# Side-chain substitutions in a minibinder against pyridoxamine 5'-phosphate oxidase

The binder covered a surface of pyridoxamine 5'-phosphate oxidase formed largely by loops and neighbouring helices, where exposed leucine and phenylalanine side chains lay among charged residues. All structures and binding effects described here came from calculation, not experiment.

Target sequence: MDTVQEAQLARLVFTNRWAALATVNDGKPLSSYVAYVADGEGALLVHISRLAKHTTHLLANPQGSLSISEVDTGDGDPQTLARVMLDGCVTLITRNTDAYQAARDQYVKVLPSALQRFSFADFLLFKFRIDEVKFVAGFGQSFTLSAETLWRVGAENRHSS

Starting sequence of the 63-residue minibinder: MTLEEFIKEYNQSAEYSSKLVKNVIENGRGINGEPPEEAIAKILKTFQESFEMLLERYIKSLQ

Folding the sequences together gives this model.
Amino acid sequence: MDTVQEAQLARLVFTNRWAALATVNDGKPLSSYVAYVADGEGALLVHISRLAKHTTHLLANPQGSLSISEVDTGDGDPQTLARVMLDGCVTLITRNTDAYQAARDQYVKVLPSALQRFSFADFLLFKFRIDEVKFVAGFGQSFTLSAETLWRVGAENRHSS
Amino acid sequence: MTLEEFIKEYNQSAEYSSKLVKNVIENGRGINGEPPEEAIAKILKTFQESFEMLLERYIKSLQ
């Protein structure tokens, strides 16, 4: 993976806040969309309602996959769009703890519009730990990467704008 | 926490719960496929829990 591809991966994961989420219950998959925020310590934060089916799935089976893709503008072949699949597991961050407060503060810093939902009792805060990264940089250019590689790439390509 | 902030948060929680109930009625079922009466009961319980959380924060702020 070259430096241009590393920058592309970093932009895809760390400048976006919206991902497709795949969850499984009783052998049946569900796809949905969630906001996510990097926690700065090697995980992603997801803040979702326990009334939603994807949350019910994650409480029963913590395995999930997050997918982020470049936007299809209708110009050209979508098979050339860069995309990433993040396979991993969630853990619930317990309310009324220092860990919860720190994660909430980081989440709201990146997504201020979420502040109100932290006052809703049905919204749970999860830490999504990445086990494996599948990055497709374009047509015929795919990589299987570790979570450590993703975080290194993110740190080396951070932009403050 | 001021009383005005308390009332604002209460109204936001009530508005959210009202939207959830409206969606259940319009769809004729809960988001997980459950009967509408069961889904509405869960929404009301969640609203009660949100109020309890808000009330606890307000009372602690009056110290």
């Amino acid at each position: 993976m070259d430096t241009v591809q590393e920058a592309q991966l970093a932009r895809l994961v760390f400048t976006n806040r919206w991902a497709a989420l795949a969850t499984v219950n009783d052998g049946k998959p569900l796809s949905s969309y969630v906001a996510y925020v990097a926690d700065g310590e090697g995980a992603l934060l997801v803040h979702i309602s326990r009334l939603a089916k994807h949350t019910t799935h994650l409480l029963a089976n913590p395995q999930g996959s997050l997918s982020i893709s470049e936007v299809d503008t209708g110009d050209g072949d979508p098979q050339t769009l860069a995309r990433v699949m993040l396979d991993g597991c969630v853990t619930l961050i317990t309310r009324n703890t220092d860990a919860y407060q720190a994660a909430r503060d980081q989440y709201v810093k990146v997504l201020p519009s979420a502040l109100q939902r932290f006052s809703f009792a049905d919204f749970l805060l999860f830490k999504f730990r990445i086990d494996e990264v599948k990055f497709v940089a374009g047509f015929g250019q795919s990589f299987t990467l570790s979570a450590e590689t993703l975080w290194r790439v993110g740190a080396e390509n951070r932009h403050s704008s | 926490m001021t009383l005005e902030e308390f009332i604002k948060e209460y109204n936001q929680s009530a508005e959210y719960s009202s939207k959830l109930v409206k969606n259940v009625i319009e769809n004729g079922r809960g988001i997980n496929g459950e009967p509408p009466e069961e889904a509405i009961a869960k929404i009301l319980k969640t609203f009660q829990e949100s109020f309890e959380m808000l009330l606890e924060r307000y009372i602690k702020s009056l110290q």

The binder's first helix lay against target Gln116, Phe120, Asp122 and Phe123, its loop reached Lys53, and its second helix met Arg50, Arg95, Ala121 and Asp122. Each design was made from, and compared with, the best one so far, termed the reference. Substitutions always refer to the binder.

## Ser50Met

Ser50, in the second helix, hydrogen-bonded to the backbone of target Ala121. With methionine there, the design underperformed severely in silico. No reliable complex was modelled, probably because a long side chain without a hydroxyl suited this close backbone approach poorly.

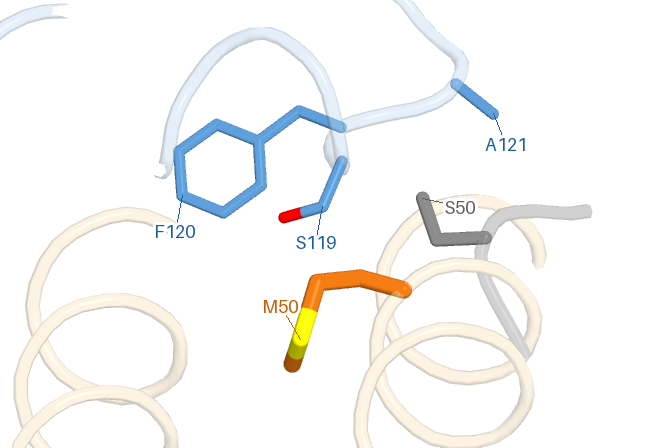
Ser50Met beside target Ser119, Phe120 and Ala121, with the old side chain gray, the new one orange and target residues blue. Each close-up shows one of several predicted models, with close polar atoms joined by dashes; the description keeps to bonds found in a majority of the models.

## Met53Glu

Aim of the exercise
Wherever a line above contains "against", copy that line.

Solution to this problem
# Side-chain substitutions in a minibinder against pyridoxamine 5'-phosphate oxidase
The binder's first helix lay against target Gln116, Phe120, Asp122 and Phe123, its loop reached Lys53, and its second helix met Arg50, Arg95, Ala121 and Asp122. Each design was made from, and compared with, the best one so far, termed the reference. Substitutions always refer to the binder.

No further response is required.